А немцы устраивали за корректировщиками настоящую охоту. И, обнаружив, снарядов не жалели, долбили до конца. Один корректировщик заполз с рацией под подбитый танк на нейтральной полосе, и работал оттуда. Когда немцы вытеснили наших, вызвал огонь на себя. Прямого попадания в танк не случилось, немцы несколькими снарядами с канонерки были разбросаны. Моряка контузило. Пришел в себя ночью от того, что кто-то трогал его: «Дяденька, дяденька…». Мальчишка из местных вывел к своим.
Когда Яшин попал на «Усыскин», первый командир корректировочного поста лейтенант Телепаев был в госпитале — множественное осколочное ранение. Его заменил лейтенант Шичко.
Позывной «Усыскина» был «Волга». И моряки очень гордились радиограммой: «Волга» — молодец! Генерал-полковник Еременко».
Во время стоянки на якоре в обязанности бакового матроса входило наблюдение за тем, что происходит по носу корабля. Яшин заметил, что время от времени матрос подает какой-то сигнал, и моряки бросаются в шлюпку. Оказывается, по Ахтубе плыла глушеная рыба. Оглушить ее могло еще с ночи, на Волге, когда немецкие артиллеристы охотились за бронекатерами.
На второе утро, чувствуя в себе еще некоторую слабость, Яшин подошел к матросу, присел на кнехт. Напряженно начал смотреть вперед. Очень хотелось увидеть рыбу. «Товарищ старший политрук, вон… — матрос вытянул руку вперед, — дерево к воде наклонилось, так чуть правее». Яшин видел это дерево, но в окулярах бинокля нашел его не сразу. Правее в воде колыхалось светло-серое пятно.
— Рыба? — спросил Яшин.
— А то. И еще какая…
Яшин попросился у вахтенного офицера взять ее. Сел в шлюпку, уже почти оттолкнулся от борта. Матросы кинули сачок. «Как это я сразу о сачке не подумал, — мелькнуло у Яшина, — мог бы опростоволоситься». Со шлюпкой он управлялся неплохо — научился еще в Покровском затоне. Выгреб вперед, наискосок, выровнял шлюпку. Когда до рыбины оставалось метров десять, бросил весла, взял в руки сачок и вышел на нос.

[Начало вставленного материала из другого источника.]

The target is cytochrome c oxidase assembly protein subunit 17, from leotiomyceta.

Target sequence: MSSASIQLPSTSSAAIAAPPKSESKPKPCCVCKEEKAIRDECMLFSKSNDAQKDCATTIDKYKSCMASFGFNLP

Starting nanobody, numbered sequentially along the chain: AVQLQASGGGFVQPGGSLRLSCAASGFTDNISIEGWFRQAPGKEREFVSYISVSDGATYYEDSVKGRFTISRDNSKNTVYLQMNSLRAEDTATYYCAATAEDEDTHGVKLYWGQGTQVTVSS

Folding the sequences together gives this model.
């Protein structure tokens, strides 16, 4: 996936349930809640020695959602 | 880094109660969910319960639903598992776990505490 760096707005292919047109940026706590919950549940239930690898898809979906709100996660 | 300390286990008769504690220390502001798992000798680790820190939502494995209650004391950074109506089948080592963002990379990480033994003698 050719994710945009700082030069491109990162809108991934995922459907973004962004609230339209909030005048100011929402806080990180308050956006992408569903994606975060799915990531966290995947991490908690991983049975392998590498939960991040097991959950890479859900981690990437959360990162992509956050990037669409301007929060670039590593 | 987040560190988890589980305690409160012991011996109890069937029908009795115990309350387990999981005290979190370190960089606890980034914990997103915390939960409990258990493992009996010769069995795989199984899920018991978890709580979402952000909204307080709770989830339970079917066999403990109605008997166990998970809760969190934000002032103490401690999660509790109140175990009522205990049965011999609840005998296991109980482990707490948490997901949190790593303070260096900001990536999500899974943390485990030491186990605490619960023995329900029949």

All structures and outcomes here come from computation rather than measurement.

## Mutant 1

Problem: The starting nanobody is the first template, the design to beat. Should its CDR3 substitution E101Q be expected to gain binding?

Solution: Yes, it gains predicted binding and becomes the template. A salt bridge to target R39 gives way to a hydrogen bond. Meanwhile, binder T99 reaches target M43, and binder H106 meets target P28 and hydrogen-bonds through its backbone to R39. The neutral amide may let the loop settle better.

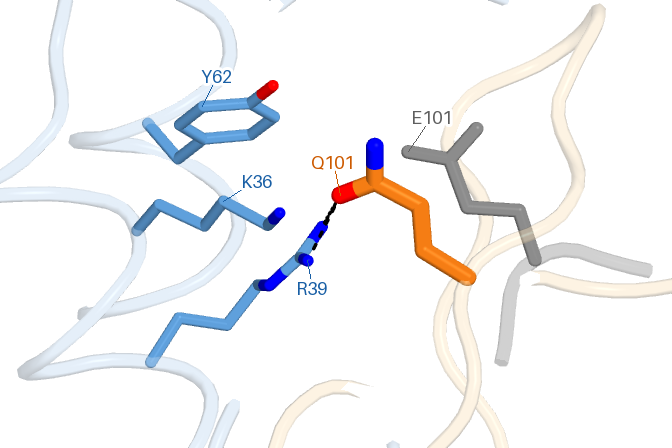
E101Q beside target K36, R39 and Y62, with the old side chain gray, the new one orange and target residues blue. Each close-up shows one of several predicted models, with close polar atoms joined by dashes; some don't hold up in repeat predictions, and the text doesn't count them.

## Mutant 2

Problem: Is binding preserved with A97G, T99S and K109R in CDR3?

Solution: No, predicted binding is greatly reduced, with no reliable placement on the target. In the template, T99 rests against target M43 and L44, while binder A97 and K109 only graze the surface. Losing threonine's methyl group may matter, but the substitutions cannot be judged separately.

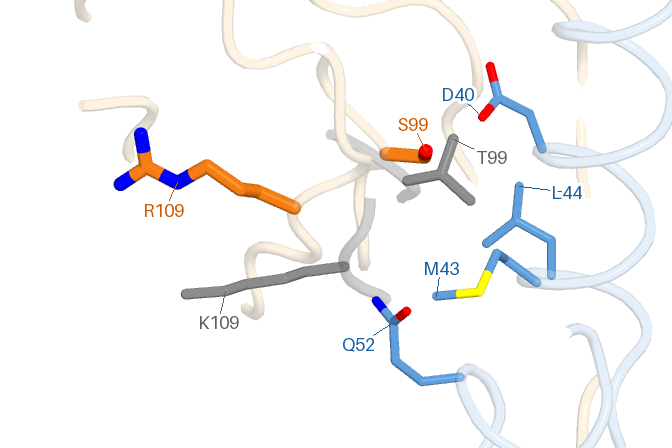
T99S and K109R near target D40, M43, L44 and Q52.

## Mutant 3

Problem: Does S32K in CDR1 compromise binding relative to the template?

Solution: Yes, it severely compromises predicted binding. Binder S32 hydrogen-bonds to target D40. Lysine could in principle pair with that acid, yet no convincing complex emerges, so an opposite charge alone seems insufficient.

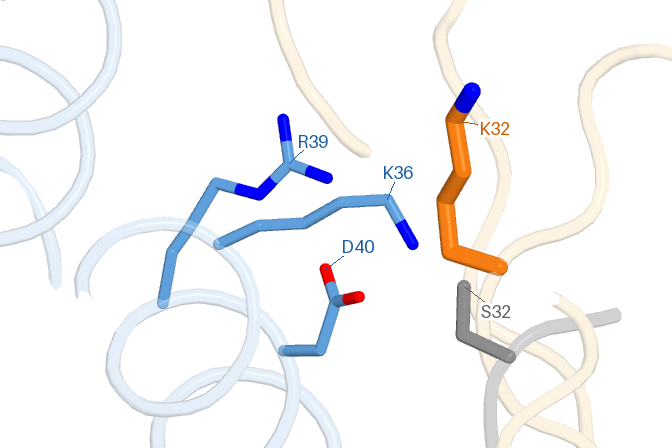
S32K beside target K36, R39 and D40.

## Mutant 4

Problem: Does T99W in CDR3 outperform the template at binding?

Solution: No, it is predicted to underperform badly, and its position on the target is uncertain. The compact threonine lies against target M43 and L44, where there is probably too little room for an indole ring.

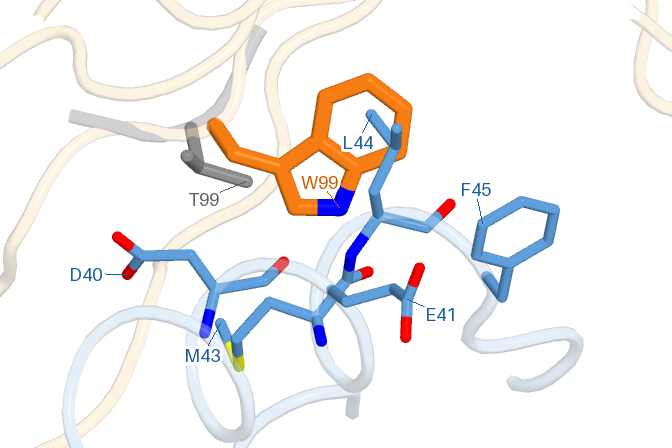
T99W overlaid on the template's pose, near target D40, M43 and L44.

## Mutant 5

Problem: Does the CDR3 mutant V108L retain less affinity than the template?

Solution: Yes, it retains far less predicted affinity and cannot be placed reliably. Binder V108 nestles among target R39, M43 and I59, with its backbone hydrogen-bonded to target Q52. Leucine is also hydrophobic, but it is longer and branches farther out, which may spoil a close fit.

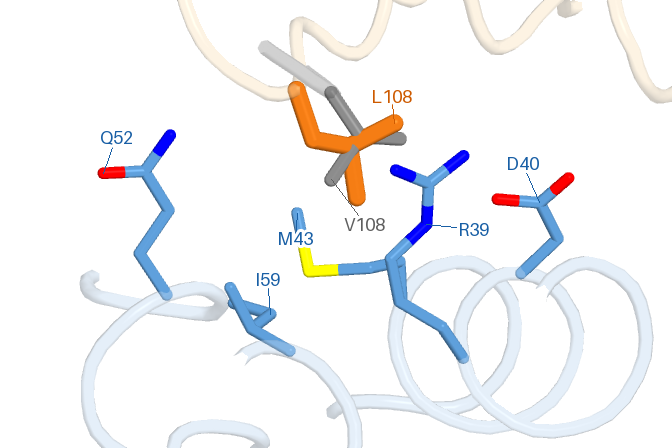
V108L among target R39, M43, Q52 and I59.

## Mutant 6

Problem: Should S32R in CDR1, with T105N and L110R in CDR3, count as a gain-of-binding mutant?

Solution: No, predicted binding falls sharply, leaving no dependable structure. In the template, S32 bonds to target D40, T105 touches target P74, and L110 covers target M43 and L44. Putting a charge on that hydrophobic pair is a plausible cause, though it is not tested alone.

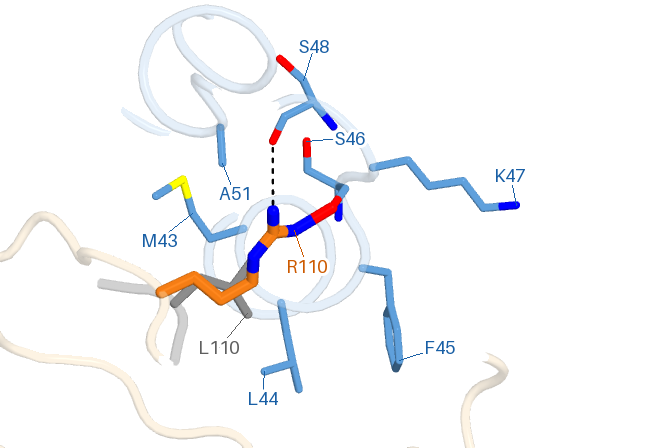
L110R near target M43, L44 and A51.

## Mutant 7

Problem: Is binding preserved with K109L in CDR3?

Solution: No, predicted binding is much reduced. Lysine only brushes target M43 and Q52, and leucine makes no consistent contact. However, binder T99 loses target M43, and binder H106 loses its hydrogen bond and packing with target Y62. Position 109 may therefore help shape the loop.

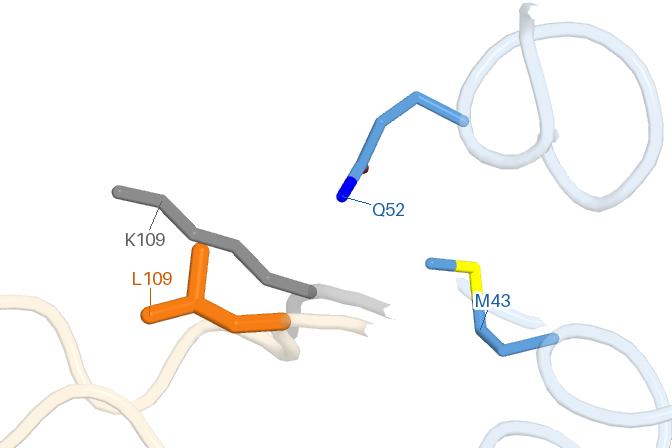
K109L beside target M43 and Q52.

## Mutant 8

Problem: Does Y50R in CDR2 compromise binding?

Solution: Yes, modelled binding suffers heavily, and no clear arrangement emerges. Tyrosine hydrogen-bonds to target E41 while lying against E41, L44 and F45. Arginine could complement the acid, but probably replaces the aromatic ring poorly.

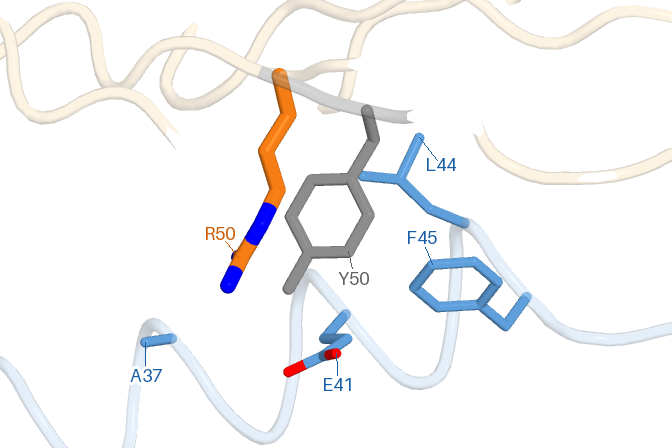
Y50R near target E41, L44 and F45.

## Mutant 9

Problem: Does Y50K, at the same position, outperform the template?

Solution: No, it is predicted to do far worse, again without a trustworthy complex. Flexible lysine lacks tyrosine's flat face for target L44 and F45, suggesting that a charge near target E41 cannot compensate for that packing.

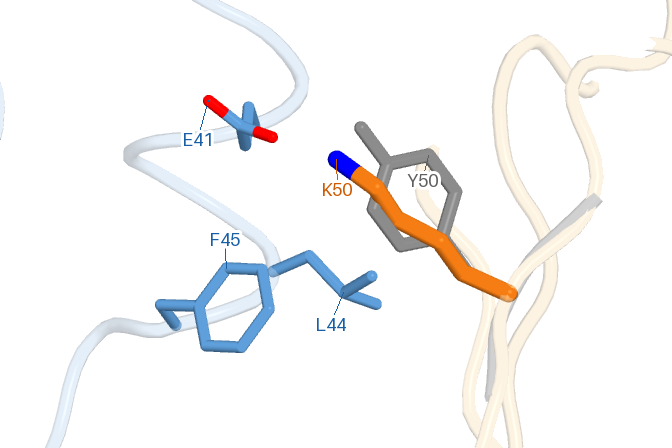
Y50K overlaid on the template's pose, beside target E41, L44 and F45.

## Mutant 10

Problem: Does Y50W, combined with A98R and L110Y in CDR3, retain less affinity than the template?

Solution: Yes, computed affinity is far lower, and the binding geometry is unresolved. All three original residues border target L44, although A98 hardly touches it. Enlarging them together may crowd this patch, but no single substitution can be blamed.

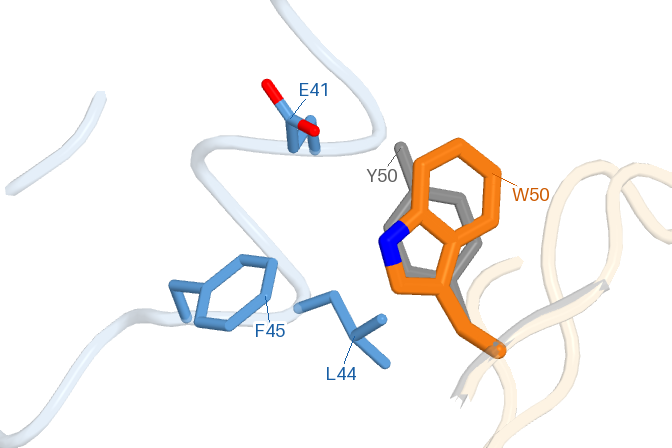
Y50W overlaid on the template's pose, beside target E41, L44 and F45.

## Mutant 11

Матросы высыпали смотреть, как поэт будет брать рыбу. Яшин поднял сачок, и теперь отчетливо было видно, плывет крупный сазан. Постояв с полминуты, Яшин сообразил, что шлюпку несет течением, так же как и сазана, потому он и не приближается. Яшин спиною почувствовал насмешливые взгляды матросов. Шагнул назад, сел на банку, положил сачок возле себя. Сделал несколько гребков, не вставая, прямо с борта, подвел сачок под рыбину и перевалил в шлюпку.

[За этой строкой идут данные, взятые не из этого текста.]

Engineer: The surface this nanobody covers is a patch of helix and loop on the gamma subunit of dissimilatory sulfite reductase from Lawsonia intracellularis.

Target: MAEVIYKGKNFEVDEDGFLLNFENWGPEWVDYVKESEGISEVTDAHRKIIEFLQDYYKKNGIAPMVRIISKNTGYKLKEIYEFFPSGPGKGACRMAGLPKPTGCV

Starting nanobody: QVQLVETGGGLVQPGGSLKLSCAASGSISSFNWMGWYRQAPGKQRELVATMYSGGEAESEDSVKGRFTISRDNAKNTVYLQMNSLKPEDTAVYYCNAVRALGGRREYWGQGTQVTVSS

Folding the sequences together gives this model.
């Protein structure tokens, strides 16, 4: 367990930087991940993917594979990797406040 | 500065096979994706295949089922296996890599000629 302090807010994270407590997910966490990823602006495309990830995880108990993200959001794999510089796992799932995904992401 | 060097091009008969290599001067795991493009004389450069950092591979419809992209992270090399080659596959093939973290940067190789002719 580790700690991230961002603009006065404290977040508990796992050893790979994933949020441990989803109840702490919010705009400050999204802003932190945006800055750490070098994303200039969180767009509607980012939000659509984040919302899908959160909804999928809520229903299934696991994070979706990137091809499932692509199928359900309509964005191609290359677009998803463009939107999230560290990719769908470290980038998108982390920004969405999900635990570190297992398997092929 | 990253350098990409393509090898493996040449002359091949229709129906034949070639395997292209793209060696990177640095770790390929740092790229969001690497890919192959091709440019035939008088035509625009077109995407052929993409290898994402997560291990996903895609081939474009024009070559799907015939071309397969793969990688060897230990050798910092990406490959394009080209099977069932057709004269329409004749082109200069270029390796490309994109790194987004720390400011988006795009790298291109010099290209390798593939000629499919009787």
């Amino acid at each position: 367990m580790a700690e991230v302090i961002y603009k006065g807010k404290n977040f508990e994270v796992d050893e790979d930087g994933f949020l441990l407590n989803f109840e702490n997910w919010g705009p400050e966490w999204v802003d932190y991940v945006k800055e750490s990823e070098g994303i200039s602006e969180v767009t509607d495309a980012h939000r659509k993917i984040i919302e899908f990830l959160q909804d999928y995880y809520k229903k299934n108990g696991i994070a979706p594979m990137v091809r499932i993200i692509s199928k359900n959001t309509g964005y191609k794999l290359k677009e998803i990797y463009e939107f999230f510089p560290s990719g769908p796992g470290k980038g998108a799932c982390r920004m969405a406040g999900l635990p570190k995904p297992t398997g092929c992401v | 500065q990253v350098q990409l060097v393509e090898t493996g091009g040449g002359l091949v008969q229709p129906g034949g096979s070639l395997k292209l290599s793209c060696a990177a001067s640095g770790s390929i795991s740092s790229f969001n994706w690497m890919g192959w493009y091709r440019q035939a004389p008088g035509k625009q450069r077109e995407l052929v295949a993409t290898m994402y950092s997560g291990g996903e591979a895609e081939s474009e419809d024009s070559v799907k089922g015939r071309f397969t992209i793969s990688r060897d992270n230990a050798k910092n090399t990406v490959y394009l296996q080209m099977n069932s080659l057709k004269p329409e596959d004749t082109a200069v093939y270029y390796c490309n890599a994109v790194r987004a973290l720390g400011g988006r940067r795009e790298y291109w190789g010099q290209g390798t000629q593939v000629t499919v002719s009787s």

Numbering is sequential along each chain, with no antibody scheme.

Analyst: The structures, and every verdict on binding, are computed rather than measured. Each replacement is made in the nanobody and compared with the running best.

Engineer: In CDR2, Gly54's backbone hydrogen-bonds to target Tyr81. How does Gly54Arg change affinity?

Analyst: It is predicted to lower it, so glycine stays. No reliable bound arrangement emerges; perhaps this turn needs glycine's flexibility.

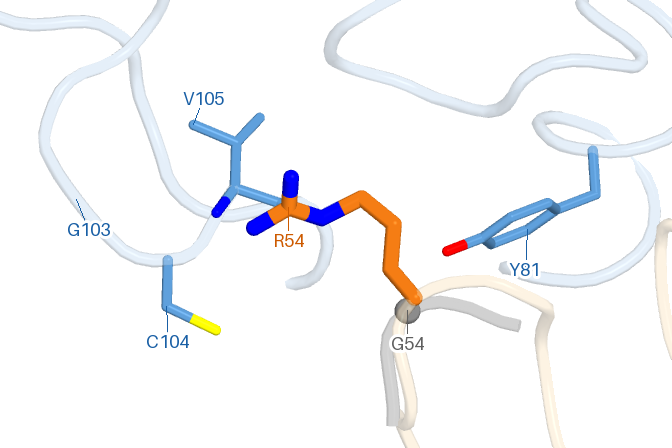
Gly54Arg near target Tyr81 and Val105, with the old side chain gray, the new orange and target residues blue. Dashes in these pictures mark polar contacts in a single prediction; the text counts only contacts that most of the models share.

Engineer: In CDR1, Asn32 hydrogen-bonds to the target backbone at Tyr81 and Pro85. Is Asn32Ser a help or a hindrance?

Задуманная Яшиным поэма имела размах, как имели размах те августовские и сентябрьские дни битвы. В отличие от Ораниенбаумского плацдарма, куда Яшин попал во время позиционных боев, здесь ему довелось увидеть и пережить самое трагическое — бомбежку города и наступление немцев.
В первый день, 23 августа, Яшин ни о чем не думал, кроме того, что ему надо быть рядом с Аней. Переправился на левый берег, не зная еще, жива ли она. И сердце сжималось от безнадежности, потому что напротив горел город и его ничто уже не могло спасти. В ту ночь один единственный раз за всю войну Яшин разуверился в конечной победе. Гнал от себя эту мысль и не мог прогнать. Потом дела затянули, это ощущение безнадежности отпустило, хотя в памяти осталось навсегда. «Вспоминаю, как я стоял на берегу Волги в ночь с 24 на 25 августа, смотрел на Сталинград в огне и говорил одно и то же: грядет фашизм». Это он записал в дневник через несколько месяцев.
Самые острые и в то же время размашистые строки были в начале поэмы: «Это горящий, а правильнее сказать, гибнущий город».
Дальше Яшин рассказывал, как на пути немцев стали краснофлотцы, как ударили по немцам канонерки, потом, как на защиту города записывались в добровольцы рабочие, потом — как в разбитом городе вновь начинала теплиться жизнь.
На выбитом из бочки днище
Кипел семейный самовар.
В трубу с родного пепелища
Щипцами подносили жар.
Этот эпизод не придуман, все это видели краснофлотцы с «Туры», ходившие 25 августа в город, и рассказали Яшину.
Одна из самых удачных глав поэмы — «Дочь Сталинграда».
В руках чемодан маленький
В ремнях одеяло и валенки.
Не в меру тепло одета,
Чтобы побольше взять:
Платьев на ней штук пять
И шуба поверх жакета.
Девушка шла к Волге, чтобы переправиться на левый берег. Во время бомбежки люди действительно надевали на себя все, что можно, и шли к пристаням.